The 6,000-square-foot four-bedroom home is hidden in brush with horizontal lines and a uniform brick façade. The front entry puts on a show, however, with floor-to-ceiling glass and heavy wooden double doors. The utilitarian look of the low brick structure, not far from industrial shed, is actually a strategy to block noise from busy Green Bay Road. “The only thing we hear inside are the bells from St. Mary’s across the street,” says owner Lori Flint, who with husband Tom are downsizing within the area.
Colburn was known for his directional windows set high, almost as skylights. Also referred to as clerestory windows, the four standing straight above the dining room are each 8’ x 8’ and capture the sun in every position as well as the moon and treetops. Peering through these panes gives a fascinating sample of the outside world. A low hanging ceiling grid boxes up these windows and compels your gaze upward for a potent observatory-like experience.
Prior to the renovation and expansion, the dining room was an interior garden; the master suite a maid’s and laundry room; the family room a master suite; and the breakfast room a formal dining room. The kitchen was much smaller in the original plans; it’s now practically commercial scale. A glass-walled Florida room was also tacked onto the back, which serves as the Flints’ billiards room. This space gives a good survey of 1.5 acres of outdoor facilities—a large yard with tall trees; two patio nooks, one with a fountain and lily pond and one for grilling; and the sculptural in-ground pool with an outdoor kitchen and wet bar.
The family room has its own wet bar and a custom stone fireplace flanked by built-in shelving and seating. The fireplace cuts through the wall to the living room. When entertaining, the Flints and their children used to self-segregate on either side of the fireplace. A similar arrangement comes into play with bedrooms. Three of them, plus two full baths, are isolated in their own wing. The master suite claims the far corner of the house and really feels like a retreat with his and hers bathrooms and walk-in closets (hers thirty-six feet long with five skylights and an island), a fireplace, and a bluestone patio. Sliding glass doors throughout the house provide numerous access points and the kind of inside-outside circulation that makes for great summer parties.

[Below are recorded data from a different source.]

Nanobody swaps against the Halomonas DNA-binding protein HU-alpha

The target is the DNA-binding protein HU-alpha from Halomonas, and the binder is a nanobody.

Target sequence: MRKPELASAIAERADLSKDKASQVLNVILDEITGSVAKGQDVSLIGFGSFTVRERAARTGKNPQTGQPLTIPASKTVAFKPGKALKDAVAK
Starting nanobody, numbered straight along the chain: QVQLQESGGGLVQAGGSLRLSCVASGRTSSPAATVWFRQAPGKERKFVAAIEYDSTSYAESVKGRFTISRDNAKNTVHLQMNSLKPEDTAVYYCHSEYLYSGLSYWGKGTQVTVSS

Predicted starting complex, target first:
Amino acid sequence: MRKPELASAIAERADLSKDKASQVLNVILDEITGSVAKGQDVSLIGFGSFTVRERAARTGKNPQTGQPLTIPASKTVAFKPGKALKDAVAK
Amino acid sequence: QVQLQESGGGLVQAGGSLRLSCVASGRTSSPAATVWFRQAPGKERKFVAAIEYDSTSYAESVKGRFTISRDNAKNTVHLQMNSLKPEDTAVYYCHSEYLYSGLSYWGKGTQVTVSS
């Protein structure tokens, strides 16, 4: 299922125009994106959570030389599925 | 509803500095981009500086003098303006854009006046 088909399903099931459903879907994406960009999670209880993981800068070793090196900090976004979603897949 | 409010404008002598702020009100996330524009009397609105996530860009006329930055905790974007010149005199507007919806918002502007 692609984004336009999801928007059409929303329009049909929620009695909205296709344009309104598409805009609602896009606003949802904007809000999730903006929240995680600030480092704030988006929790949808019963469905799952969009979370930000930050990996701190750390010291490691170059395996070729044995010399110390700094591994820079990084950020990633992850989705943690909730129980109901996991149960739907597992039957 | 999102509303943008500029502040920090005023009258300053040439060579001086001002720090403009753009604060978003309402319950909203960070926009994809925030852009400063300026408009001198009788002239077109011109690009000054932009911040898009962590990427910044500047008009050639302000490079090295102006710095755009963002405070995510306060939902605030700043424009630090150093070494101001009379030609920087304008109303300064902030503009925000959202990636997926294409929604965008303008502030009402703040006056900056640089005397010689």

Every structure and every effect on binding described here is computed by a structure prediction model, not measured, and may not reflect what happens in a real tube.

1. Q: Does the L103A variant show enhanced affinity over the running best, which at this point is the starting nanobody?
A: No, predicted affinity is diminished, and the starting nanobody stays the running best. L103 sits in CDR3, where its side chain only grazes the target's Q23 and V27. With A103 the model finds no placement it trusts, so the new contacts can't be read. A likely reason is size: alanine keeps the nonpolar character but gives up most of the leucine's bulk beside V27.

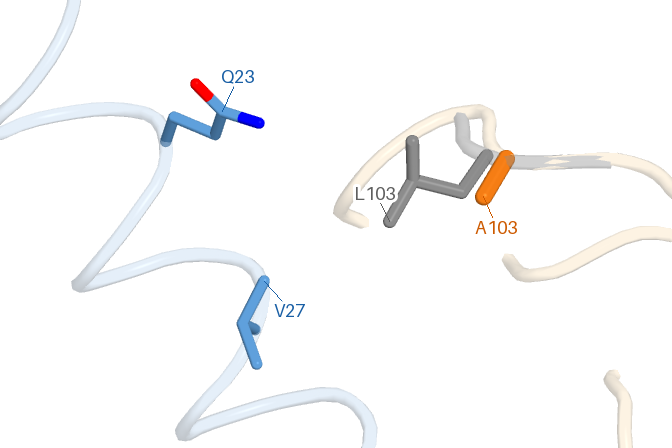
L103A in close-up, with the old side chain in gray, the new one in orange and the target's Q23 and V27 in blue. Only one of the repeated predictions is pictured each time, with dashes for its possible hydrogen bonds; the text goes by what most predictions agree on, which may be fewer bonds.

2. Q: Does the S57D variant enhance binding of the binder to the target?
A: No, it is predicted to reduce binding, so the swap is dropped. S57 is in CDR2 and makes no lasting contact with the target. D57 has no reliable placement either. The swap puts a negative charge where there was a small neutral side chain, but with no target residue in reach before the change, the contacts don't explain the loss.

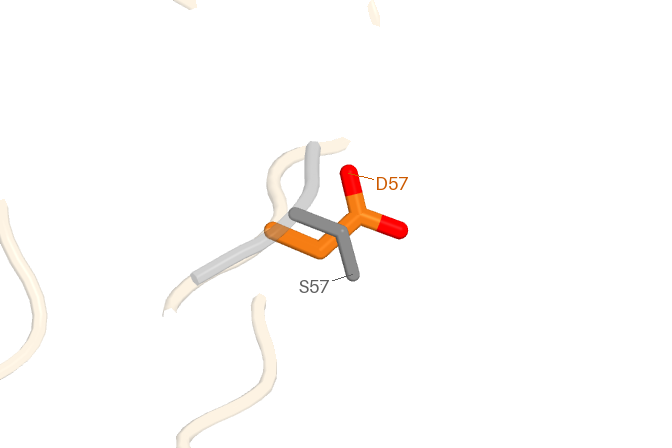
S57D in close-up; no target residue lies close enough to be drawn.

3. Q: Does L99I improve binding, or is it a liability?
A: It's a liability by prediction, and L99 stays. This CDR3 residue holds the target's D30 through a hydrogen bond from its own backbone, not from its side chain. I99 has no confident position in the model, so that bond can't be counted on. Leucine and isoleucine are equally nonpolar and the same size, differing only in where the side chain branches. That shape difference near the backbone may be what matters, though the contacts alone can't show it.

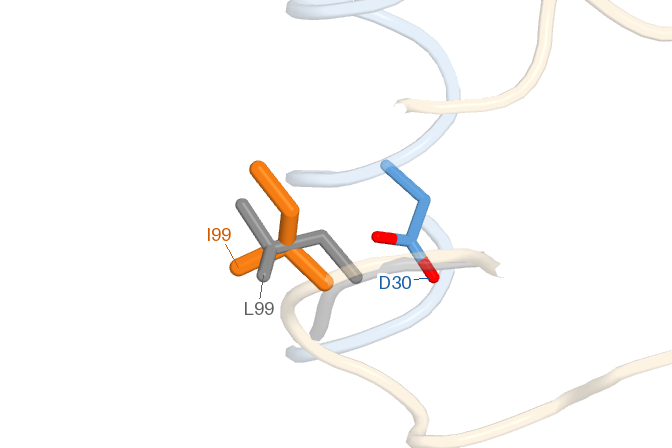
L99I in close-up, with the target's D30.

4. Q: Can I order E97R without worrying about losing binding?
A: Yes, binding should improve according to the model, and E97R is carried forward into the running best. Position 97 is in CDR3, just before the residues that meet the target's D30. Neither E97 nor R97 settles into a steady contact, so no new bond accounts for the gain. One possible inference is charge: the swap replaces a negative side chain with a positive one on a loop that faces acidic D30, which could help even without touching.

Flint and her listing agent Jean Anderson of Berkshire Hathaway KoenigRubloff (co-listing with Honore Frumentino) agree that the property is likely to attract a buyer from the city, in part for its architectural allure but also because downtown Lake Forest and the Metra station are a quarter-mile walk. Anderson says the Lake Forest luxury market is climbing out of the doldrums, mentioning three sales over $3 million in the last few months and a David Adler home that will soon list a block away at the corner of Green Bay and Deerpath Roads for $4.2 million. There are, of course, many $3 million homes on the market in affluent Lake Forest, one being another Ike Colburn near the lake, on and off the market since August 2012 with an asking price of $5.5 million.
Looking for an exhaustive study of Ike Colburn? The book I.W. Colburn: Emotion in Modern Architecture by Jay Pridmore, author of several books on architecture, will be out this fall with a major focus on the architect's own home—a Lake Forest legend garnering international praise and demolished a decade ago.